#### WHAT IS EXPECTED
Set down each entry as it stands. Skip the pictures.

#### ENTRIES SUPPLIED
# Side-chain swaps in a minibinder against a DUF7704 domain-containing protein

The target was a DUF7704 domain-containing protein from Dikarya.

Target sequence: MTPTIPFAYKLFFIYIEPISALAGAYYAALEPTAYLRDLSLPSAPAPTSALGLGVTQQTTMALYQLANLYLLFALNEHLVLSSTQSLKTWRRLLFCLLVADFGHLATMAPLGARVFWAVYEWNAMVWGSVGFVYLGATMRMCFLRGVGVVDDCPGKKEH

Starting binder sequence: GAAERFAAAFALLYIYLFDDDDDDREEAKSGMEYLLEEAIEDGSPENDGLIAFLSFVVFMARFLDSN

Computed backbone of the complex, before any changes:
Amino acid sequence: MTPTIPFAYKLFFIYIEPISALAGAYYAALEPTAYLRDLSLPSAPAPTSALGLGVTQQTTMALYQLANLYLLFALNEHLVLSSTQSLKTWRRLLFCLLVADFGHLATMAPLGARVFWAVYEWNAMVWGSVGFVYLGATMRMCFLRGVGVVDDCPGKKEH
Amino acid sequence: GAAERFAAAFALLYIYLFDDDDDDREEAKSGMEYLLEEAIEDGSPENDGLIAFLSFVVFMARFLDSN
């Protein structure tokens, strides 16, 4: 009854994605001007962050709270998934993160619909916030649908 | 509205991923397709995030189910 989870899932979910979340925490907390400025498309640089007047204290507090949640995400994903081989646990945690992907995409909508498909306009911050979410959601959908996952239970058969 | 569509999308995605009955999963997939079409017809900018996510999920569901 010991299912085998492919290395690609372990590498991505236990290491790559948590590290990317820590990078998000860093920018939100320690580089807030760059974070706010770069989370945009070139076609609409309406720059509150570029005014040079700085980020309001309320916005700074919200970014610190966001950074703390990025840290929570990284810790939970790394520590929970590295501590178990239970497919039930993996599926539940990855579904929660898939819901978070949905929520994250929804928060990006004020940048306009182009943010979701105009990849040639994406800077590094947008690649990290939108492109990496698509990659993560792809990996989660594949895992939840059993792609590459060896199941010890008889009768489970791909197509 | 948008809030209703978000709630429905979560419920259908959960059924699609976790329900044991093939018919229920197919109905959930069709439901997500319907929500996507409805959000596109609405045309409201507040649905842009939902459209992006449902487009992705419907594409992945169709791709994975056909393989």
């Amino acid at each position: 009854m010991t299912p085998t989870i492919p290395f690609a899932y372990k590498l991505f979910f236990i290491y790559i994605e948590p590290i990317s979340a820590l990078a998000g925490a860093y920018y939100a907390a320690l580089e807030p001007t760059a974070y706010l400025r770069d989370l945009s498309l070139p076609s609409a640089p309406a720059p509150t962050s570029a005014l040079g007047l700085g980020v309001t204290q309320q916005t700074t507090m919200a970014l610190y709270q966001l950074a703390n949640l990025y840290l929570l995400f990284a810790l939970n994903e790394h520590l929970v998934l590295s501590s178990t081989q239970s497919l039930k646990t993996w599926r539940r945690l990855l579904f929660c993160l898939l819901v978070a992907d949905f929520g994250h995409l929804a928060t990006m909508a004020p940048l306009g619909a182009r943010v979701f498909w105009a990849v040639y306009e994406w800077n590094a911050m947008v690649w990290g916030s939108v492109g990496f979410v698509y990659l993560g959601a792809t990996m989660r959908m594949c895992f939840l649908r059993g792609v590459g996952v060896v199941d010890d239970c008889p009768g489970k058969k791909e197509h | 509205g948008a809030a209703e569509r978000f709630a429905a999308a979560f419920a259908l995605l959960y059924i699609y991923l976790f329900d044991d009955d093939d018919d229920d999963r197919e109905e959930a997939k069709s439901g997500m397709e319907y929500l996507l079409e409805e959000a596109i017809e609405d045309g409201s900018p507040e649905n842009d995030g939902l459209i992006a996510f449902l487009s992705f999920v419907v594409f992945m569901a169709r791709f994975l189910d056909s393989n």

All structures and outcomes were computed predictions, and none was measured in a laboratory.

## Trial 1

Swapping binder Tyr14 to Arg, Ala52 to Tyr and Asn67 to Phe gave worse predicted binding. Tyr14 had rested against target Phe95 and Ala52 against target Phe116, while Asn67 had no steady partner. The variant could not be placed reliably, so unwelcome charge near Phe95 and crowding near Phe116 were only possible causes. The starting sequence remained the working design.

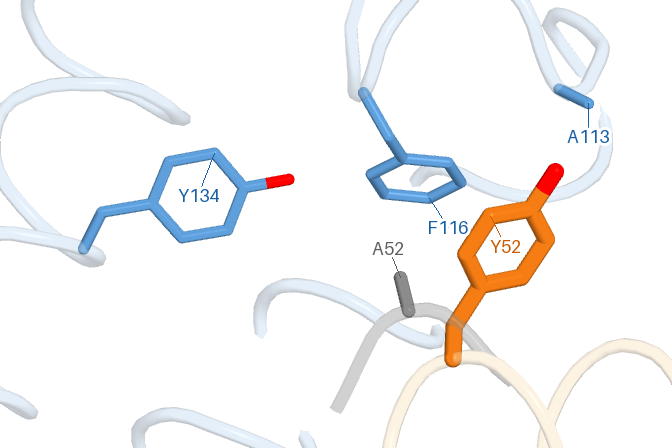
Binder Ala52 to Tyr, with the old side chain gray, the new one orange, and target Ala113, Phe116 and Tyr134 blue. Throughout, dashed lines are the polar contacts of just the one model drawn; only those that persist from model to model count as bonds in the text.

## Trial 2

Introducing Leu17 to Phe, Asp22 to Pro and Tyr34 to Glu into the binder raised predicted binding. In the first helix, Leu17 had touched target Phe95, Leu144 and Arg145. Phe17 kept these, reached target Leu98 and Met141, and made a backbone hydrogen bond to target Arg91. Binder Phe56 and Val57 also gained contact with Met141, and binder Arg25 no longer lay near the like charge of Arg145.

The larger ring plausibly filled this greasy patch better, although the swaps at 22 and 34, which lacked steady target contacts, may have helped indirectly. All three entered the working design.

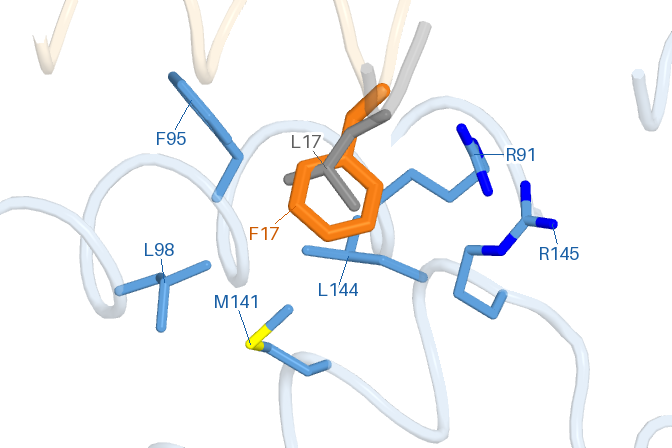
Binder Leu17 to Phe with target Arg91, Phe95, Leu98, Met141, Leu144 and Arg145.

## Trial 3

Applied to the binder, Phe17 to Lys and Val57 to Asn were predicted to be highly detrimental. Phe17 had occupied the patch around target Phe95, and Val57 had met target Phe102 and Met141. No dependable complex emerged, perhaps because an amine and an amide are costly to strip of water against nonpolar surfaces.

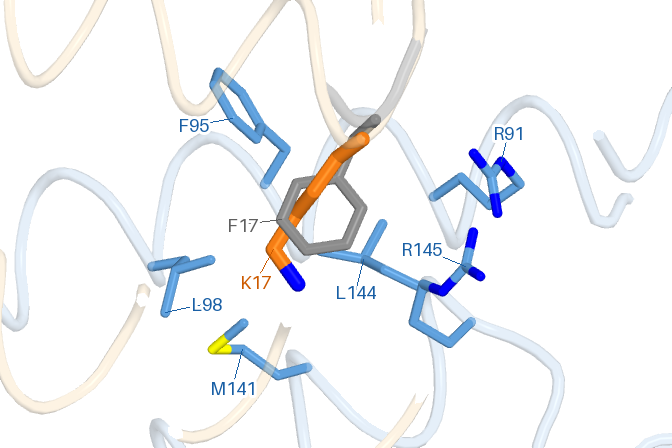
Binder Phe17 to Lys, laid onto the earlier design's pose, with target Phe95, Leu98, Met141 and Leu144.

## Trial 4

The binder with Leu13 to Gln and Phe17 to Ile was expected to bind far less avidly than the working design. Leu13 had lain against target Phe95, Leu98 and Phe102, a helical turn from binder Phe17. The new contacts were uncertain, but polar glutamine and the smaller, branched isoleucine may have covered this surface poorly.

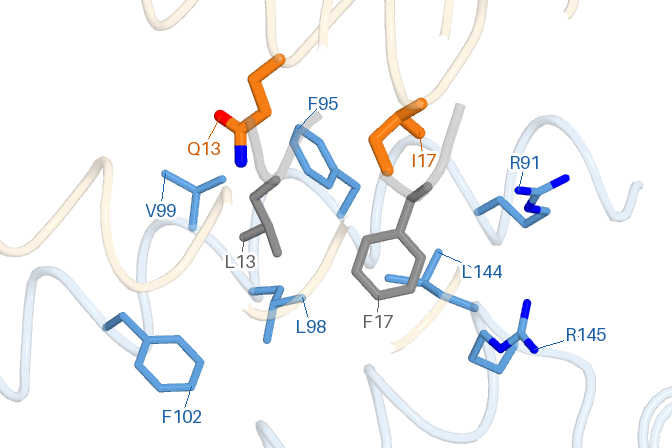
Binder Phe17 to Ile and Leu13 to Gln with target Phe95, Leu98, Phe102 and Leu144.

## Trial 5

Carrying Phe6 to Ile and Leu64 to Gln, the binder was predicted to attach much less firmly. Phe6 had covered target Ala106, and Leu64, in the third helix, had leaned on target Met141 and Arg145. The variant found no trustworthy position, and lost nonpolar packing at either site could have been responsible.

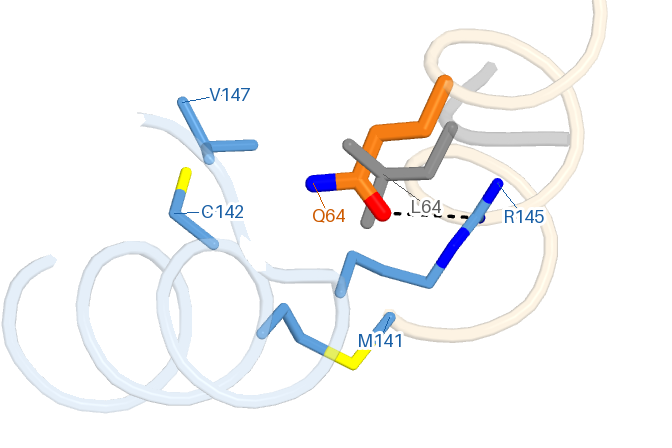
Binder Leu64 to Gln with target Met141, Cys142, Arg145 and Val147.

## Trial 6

#### TASK RESPONSE
# Side-chain swaps in a minibinder against a DUF7704 domain-containing protein

The target was a DUF7704 domain-containing protein from Dikarya.

Target sequence: MTPTIPFAYKLFFIYIEPISALAGAYYAALEPTAYLRDLSLPSAPAPTSALGLGVTQQTTMALYQLANLYLLFALNEHLVLSSTQSLKTWRRLLFCLLVADFGHLATMAPLGARVFWAVYEWNAMVWGSVGFVYLGATMRMCFLRGVGVVDDCPGKKEH

Starting binder sequence: GAAERFAAAFALLYIYLFDDDDDDREEAKSGMEYLLEEAIEDGSPENDGLIAFLSFVVFMARFLDSN

Computed backbone of the complex, before any changes:
Amino acid sequence: MTPTIPFAYKLFFIYIEPISALAGAYYAALEPTAYLRDLSLPSAPAPTSALGLGVTQQTTMALYQLANLYLLFALNEHLVLSSTQSLKTWRRLLFCLLVADFGHLATMAPLGARVFWAVYEWNAMVWGSVGFVYLGATMRMCFLRGVGVVDDCPGKKEH
Amino acid sequence: GAAERFAAAFALLYIYLFDDDDDDREEAKSGMEYLLEEAIEDGSPENDGLIAFLSFVVFMARFLDSN
């Protein structure tokens, strides 16, 4: 009854994605001007962050709270998934993160619909916030649908 | 509205991923397709995030189910 989870899932979910979340925490907390400025498309640089007047204290507090949640995400994903081989646990945690992907995409909508498909306009911050979410959601959908996952239970058969 | 569509999308995605009955999963997939079409017809900018996510999920569901 010991299912085998492919290395690609372990590498991505236990290491790559948590590290990317820590990078998000860093920018939100320690580089807030760059974070706010770069989370945009070139076609609409309406720059509150570029005014040079700085980020309001309320916005700074919200970014610190966001950074703390990025840290929570990284810790939970790394520590929970590295501590178990239970497919039930993996599926539940990855579904929660898939819901978070949905929520994250929804928060990006004020940048306009182009943010979701105009990849040639994406800077590094947008690649990290939108492109990496698509990659993560792809990996989660594949895992939840059993792609590459060896199941010890008889009768489970791909197509 | 948008809030209703978000709630429905979560419920259908959960059924699609976790329900044991093939018919229920197919109905959930069709439901997500319907929500996507409805959000596109609405045309409201507040649905842009939902459209992006449902487009992705419907594409992945169709791709994975056909393989």
């Amino acid at each position: 009854m010991t299912p085998t989870i492919p290395f690609a899932y372990k590498l991505f979910f236990i290491y790559i994605e948590p590290i990317s979340a820590l990078a998000g925490a860093y920018y939100a907390a320690l580089e807030p001007t760059a974070y706010l400025r770069d989370l945009s498309l070139p076609s609409a640089p309406a720059p509150t962050s570029a005014l040079g007047l700085g980020v309001t204290q309320q916005t700074t507090m919200a970014l610190y709270q966001l950074a703390n949640l990025y840290l929570l995400f990284a810790l939970n994903e790394h520590l929970v998934l590295s501590s178990t081989q239970s497919l039930k646990t993996w599926r539940r945690l990855l579904f929660c993160l898939l819901v978070a992907d949905f929520g994250h995409l929804a928060t990006m909508a004020p940048l306009g619909a182009r943010v979701f498909w105009a990849v040639y306009e994406w800077n590094a911050m947008v690649w990290g916030s939108v492109g990496f979410v698509y990659l993560g959601a792809t990996m989660r959908m594949c895992f939840l649908r059993g792609v590459g996952v060896v199941d010890d239970c008889p009768g489970k058969k791909e197509h | 509205g948008a809030a209703e569509r978000f709630a429905a999308a979560f419920a259908l995605l959960y059924i699609y991923l976790f329900d044991d009955d093939d018919d229920d999963r197919e109905e959930a997939k069709s439901g997500m397709e319907y929500l996507l079409e409805e959000a596109i017809e609405d045309g409201s900018p507040e649905n842009d995030g939902l459209i992006a996510f449902l487009s992705f999920v419907v594409f992945m569901a169709r791709f994975l189910d056909s393989n």

All structures and outcomes were computed predictions, and none was measured in a laboratory.

## Trial 1

Swapping binder Tyr14 to Arg, Ala52 to Tyr and Asn67 to Phe gave worse predicted binding. Tyr14 had rested against target Phe95 and Ala52 against target Phe116, while Asn67 had no steady partner. The variant could not be placed reliably, so unwelcome charge near Phe95 and crowding near Phe116 were only possible causes. The starting sequence remained the working design.

Binder Ala52 to Tyr, with the old side chain gray, the new one orange, and target Ala113, Phe116 and Tyr134 blue. Throughout, dashed lines are the polar contacts of just the one model drawn; only those that persist from model to model count as bonds in the text.

## Trial 2

Introducing Leu17 to Phe, Asp22 to Pro and Tyr34 to Glu into the binder raised predicted binding. In the first helix, Leu17 had touched target Phe95, Leu144 and Arg145. Phe17 kept these, reached target Leu98 and Met141, and made a backbone hydrogen bond to target Arg91. Binder Phe56 and Val57 also gained contact with Met141, and binder Arg25 no longer lay near the like charge of Arg145.

The larger ring plausibly filled this greasy patch better, although the swaps at 22 and 34, which lacked steady target contacts, may have helped indirectly. All three entered the working design.

Binder Leu17 to Phe with target Arg91, Phe95, Leu98, Met141, Leu144 and Arg145.

## Trial 3

Applied to the binder, Phe17 to Lys and Val57 to Asn were predicted to be highly detrimental. Phe17 had occupied the patch around target Phe95, and Val57 had met target Phe102 and Met141. No dependable complex emerged, perhaps because an amine and an amide are costly to strip of water against nonpolar surfaces.

Binder Phe17 to Lys, laid onto the earlier design's pose, with target Phe95, Leu98, Met141 and Leu144.

## Trial 4

The binder with Leu13 to Gln and Phe17 to Ile was expected to bind far less avidly than the working design. Leu13 had lain against target Phe95, Leu98 and Phe102, a helical turn from binder Phe17. The new contacts were uncertain, but polar glutamine and the smaller, branched isoleucine may have covered this surface poorly.

Binder Phe17 to Ile and Leu13 to Gln with target Phe95, Leu98, Phe102 and Leu144.

## Trial 5

Carrying Phe6 to Ile and Leu64 to Gln, the binder was predicted to attach much less firmly. Phe6 had covered target Ala106, and Leu64, in the third helix, had leaned on target Met141 and Arg145. The variant found no trustworthy position, and lost nonpolar packing at either site could have been responsible.

Binder Leu64 to Gln with target Met141, Cys142, Arg145 and Val147.

## Trial 6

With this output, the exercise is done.